Work to be completed:
From the records below, transcribe only the lines running from the one with "Q52->I, with the" through the one with "The binder covers". Keep both of those end lines.

[Data items]
--------------------------------

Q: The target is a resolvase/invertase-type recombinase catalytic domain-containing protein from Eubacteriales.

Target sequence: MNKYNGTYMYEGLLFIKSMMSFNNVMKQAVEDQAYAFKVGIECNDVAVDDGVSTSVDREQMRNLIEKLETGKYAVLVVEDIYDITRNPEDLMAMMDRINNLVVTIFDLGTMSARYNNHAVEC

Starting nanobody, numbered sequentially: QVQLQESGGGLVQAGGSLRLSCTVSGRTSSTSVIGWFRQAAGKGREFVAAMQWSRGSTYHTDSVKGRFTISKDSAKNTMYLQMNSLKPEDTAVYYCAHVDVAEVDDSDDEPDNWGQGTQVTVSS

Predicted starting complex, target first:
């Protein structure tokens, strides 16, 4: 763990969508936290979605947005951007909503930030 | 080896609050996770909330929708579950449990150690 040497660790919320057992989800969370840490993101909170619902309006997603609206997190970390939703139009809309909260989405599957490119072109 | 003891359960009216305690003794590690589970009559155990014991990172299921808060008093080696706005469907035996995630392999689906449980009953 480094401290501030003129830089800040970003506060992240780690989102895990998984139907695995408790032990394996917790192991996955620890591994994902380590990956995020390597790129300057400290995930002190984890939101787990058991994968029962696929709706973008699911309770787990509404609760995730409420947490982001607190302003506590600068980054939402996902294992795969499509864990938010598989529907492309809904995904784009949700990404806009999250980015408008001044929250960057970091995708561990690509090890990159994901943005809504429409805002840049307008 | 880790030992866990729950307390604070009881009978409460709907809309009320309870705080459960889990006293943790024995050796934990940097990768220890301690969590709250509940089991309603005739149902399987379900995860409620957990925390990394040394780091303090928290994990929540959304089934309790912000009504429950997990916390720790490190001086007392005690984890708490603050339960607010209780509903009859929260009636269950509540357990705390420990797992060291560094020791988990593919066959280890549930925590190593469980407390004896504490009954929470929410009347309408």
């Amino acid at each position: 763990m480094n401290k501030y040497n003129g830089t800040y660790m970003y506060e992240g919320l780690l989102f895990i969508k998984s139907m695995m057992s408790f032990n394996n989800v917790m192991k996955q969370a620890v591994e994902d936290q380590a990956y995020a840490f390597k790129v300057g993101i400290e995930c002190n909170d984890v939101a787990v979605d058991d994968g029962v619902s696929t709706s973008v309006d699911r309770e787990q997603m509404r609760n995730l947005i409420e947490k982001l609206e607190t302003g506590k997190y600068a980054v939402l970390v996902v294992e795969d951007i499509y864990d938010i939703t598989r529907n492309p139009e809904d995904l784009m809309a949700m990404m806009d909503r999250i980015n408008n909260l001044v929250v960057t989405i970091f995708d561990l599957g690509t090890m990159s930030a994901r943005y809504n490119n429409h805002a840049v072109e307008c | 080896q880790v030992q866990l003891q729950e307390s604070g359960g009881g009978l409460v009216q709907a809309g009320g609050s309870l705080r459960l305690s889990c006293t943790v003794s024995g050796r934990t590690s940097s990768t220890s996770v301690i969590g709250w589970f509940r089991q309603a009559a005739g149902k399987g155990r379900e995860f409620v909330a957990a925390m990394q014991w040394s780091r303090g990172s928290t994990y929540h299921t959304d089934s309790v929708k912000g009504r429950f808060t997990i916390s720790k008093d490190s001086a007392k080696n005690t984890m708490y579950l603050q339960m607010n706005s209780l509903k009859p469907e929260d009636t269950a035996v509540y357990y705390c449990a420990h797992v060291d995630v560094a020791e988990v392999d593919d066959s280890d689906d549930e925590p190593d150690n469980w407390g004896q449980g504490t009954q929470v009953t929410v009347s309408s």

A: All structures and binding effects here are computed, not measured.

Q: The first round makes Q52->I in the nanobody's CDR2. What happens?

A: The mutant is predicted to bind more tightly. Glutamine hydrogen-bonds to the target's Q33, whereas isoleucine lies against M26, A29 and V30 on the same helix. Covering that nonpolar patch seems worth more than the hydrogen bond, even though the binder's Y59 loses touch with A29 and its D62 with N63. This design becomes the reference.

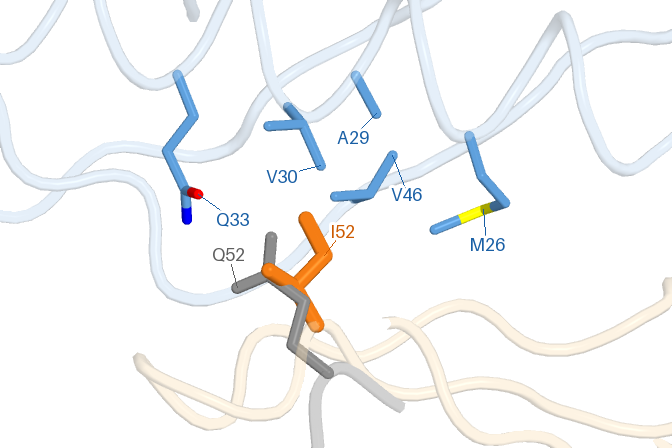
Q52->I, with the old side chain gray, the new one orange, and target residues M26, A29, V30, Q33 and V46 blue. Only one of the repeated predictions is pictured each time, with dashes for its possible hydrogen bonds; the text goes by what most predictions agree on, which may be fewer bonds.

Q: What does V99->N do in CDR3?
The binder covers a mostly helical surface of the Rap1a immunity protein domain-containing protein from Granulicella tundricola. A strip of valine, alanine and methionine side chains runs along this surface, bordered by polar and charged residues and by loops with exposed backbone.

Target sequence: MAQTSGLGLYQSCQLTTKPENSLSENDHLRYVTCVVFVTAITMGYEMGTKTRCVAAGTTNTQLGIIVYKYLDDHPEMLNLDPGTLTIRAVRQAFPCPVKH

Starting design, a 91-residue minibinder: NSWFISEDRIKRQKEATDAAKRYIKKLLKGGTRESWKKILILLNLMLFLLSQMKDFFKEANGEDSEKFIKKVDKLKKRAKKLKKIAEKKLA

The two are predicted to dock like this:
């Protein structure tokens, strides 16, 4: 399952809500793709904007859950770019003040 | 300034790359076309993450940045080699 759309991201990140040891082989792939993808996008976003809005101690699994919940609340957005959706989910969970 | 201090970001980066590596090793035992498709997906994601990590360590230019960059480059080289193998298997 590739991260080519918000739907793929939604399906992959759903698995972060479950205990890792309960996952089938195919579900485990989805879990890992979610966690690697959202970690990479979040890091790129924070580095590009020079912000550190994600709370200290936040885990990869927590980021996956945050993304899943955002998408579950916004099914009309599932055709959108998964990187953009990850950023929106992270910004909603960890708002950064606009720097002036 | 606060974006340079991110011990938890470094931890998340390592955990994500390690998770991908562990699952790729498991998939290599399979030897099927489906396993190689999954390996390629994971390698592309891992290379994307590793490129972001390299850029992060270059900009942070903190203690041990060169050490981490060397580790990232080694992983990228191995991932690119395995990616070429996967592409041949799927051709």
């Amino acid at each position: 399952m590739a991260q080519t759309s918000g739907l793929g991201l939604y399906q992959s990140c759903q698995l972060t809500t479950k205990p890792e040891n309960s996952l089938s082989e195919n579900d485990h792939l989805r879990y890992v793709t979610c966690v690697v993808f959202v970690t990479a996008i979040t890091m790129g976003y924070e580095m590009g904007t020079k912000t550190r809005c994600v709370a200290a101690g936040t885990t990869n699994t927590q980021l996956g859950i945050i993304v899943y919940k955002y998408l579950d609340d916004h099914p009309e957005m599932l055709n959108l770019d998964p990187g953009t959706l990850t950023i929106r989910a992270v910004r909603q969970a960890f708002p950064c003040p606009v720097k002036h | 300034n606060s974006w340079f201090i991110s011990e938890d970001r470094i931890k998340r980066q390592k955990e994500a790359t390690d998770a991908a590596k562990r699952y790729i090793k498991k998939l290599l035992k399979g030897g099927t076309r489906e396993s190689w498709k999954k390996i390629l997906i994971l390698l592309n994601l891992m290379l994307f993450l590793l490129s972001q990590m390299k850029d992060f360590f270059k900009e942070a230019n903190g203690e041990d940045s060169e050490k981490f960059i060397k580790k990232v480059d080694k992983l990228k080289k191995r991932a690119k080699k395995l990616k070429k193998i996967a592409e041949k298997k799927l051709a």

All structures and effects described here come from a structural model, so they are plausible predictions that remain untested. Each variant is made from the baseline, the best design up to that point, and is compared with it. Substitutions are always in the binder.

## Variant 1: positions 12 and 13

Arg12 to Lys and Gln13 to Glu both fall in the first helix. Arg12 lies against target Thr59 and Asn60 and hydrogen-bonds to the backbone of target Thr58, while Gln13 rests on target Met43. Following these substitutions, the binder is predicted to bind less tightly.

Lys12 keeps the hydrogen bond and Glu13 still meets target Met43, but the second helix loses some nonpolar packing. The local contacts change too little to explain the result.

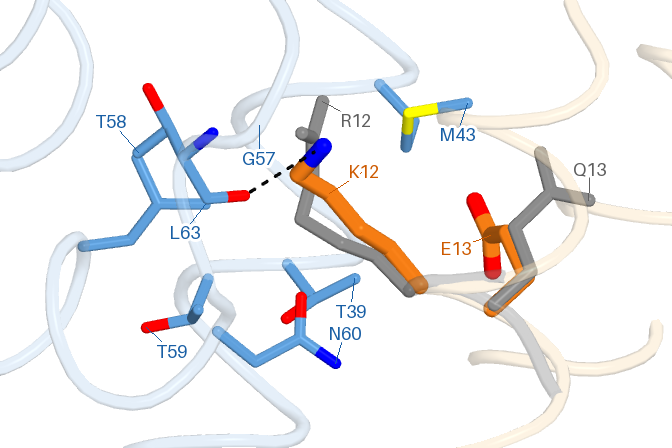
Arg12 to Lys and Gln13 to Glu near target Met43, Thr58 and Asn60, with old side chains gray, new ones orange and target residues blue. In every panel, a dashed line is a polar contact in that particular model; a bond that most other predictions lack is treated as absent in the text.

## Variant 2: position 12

--------------------------------

Completed exercise:
Q52->I, with the old side chain gray, the new one orange, and target residues M26, A29, V30, Q33 and V46 blue. Only one of the repeated predictions is pictured each time, with dashes for its possible hydrogen bonds; the text goes by what most predictions agree on, which may be fewer bonds.

Q: What does V99->N do in CDR3?
The binder covers a mostly helical surface of the Rap1a immunity protein domain-containing protein from Granulicella tundricola. A strip of valine, alanine and methionine side chains runs along this surface, bordered by polar and charged residues and by loops with exposed backbone.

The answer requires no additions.